Informasi yang pertama kali dilaporkan oleh XDA Developers ini telah dikonfirmasi oleh juru bicara Xiaomi. Perusahaan asal Tiongkok ini mengumumkan bahwa mulai Q3 tahun 2021, seri produk Mi hanya akan disebut dengan nama Xiaomi.
Langkah ini serupa dengan keputusan yang telah diterapkan sejak awal kemunculan XIaomi di negara asalnya. Perangkat pertama yang akan mengusung penamaan baru ini adalah smartphone Mix 4 dan tablet seri Pad 5 yang diluncurkan pada tanggal 10 Agustus lalu.
Konfirmasi ini dihadirkan Xiaomi 14 hari setelah acara peluncuran kedua perangkat tersebut selesai, yang memicu kecurigaan berbagai pihak terkait penamaan yang akan diusung oleh produk Xiaomi selanjutnya.
Xiaomi menyebut bahwa perubahan ini akan memadukan kehadiran mereknya secara global dan mempersempit celah antara merek dan produk karyanya. Penerapan perubahan ini di seluruh region disebut Xiaomi akan membutuhkan waktu.
Dengan memperkenalkan identitas merek baru, dua seri produk berbeda ini akan bernaung di bawah merek induk. Produknya juga diklaim Xiaomi mewakili puncak teknologi dan menawarkan pengalaman premium.
Produk Redmi, lanjut Xiaomi, menghadirkan inovasi besar pada kisaran harga lebih terjangkau dan menyasar target pasar di demografi usia lebih muda. Perbedaan ini juga disebut Xiaomi direfleksikan pada logo terbarunya, dengan baik tipe logo Xiaomi maupun Redmi bernaung di bawah logo merek induk.
Konvensi penamaan seri produk, baik Xiaomi maupun Redmi, juga akan diaplikasikan pada ekosistem dan produk IoT secara bertahap.

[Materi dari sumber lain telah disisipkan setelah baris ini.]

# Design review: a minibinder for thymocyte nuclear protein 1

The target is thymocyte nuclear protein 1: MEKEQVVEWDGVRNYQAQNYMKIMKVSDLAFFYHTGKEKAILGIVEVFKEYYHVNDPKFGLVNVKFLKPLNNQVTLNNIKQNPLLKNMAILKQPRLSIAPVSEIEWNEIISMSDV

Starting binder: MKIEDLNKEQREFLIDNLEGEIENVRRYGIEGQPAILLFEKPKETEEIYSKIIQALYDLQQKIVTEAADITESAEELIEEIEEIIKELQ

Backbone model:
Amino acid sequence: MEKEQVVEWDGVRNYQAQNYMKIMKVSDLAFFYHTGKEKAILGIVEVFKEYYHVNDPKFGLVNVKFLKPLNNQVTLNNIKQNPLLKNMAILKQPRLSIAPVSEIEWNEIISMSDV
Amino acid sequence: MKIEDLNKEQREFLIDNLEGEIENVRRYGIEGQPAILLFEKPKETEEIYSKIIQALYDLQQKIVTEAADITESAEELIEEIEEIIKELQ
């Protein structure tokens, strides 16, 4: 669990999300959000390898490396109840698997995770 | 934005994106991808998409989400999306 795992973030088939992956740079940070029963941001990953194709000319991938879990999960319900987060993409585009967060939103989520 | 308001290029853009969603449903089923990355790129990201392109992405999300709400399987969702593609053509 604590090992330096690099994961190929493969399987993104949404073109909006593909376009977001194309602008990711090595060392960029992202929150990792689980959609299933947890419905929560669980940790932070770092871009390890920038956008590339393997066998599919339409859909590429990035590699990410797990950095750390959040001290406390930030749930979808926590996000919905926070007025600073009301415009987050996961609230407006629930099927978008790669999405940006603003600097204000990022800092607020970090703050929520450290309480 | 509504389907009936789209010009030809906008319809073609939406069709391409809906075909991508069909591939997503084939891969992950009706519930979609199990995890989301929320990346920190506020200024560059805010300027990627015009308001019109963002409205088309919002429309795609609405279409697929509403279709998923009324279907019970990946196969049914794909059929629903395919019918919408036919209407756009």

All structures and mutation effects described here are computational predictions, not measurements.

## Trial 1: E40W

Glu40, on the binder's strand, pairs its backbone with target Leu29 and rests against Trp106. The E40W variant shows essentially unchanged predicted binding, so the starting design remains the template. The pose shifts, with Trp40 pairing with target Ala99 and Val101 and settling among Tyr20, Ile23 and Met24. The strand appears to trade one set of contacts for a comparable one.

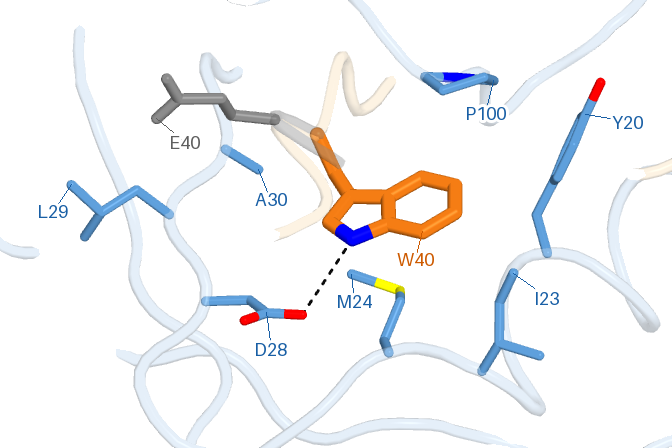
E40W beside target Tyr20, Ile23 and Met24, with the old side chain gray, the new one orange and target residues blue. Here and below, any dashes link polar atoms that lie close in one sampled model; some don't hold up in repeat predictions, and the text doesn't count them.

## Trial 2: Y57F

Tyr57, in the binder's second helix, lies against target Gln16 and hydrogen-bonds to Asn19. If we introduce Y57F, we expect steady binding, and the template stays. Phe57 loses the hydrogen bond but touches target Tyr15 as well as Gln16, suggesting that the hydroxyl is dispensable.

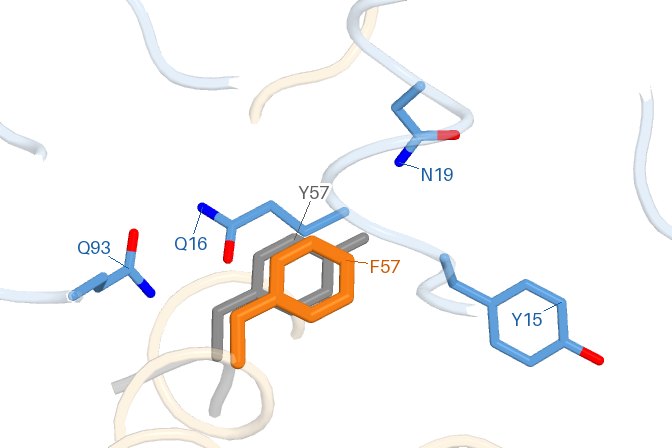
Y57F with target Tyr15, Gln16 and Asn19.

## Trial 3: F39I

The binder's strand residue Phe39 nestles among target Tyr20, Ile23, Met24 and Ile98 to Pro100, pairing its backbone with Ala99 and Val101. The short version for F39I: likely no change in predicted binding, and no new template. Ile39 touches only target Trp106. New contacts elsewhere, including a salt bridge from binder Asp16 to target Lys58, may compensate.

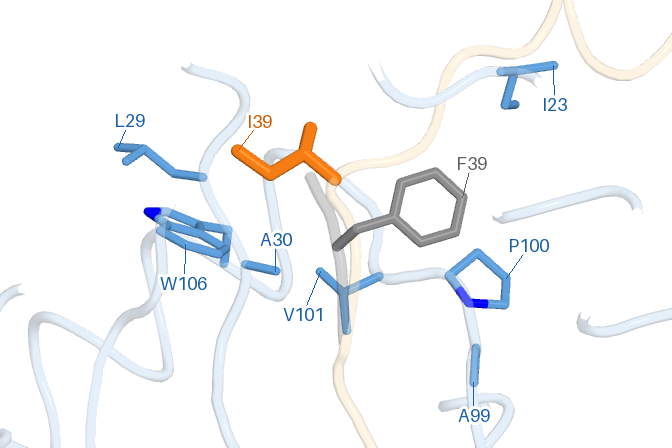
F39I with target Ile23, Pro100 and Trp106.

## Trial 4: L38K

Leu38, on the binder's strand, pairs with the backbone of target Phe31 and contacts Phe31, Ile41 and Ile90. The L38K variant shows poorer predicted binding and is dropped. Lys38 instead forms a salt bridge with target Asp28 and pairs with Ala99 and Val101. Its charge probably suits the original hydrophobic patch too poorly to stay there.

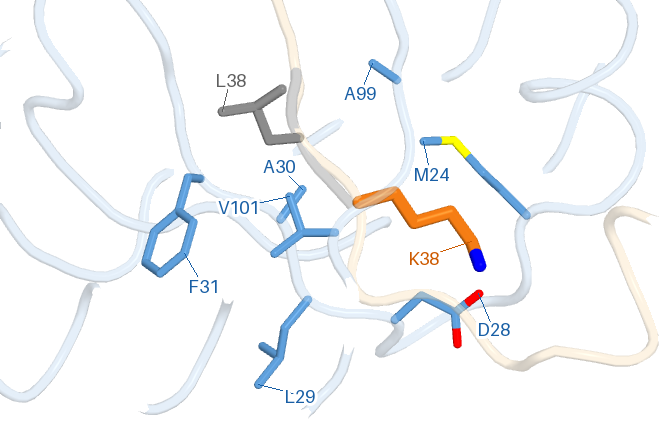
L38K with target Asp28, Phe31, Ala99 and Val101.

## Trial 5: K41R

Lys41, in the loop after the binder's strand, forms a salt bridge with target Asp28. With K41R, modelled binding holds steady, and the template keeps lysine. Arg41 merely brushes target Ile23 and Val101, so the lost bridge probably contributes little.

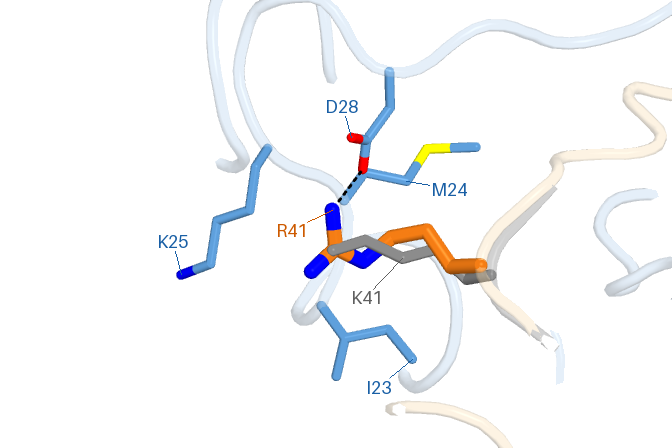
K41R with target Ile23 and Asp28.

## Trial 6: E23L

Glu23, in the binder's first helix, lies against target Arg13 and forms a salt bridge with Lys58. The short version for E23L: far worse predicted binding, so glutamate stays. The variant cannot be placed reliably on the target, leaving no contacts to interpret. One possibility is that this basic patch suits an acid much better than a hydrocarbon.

Sebelumnya, General Manager Xiaomi mengonfirmasi perubahan nama untuk Mi Store fisik, yang kini disebut dengan nama Xiaomi Stores.
Perubahan ini diperkirakan akan disampaikan secara resmi pada ajang yang diselenggarakan pada tanggal 15 September mendatang, saat Xiaomi meluncurkan 11T series yang didukung teknologi fast charging 120W, chipset unggulan, dan layar dengan refresh rate 120Hz.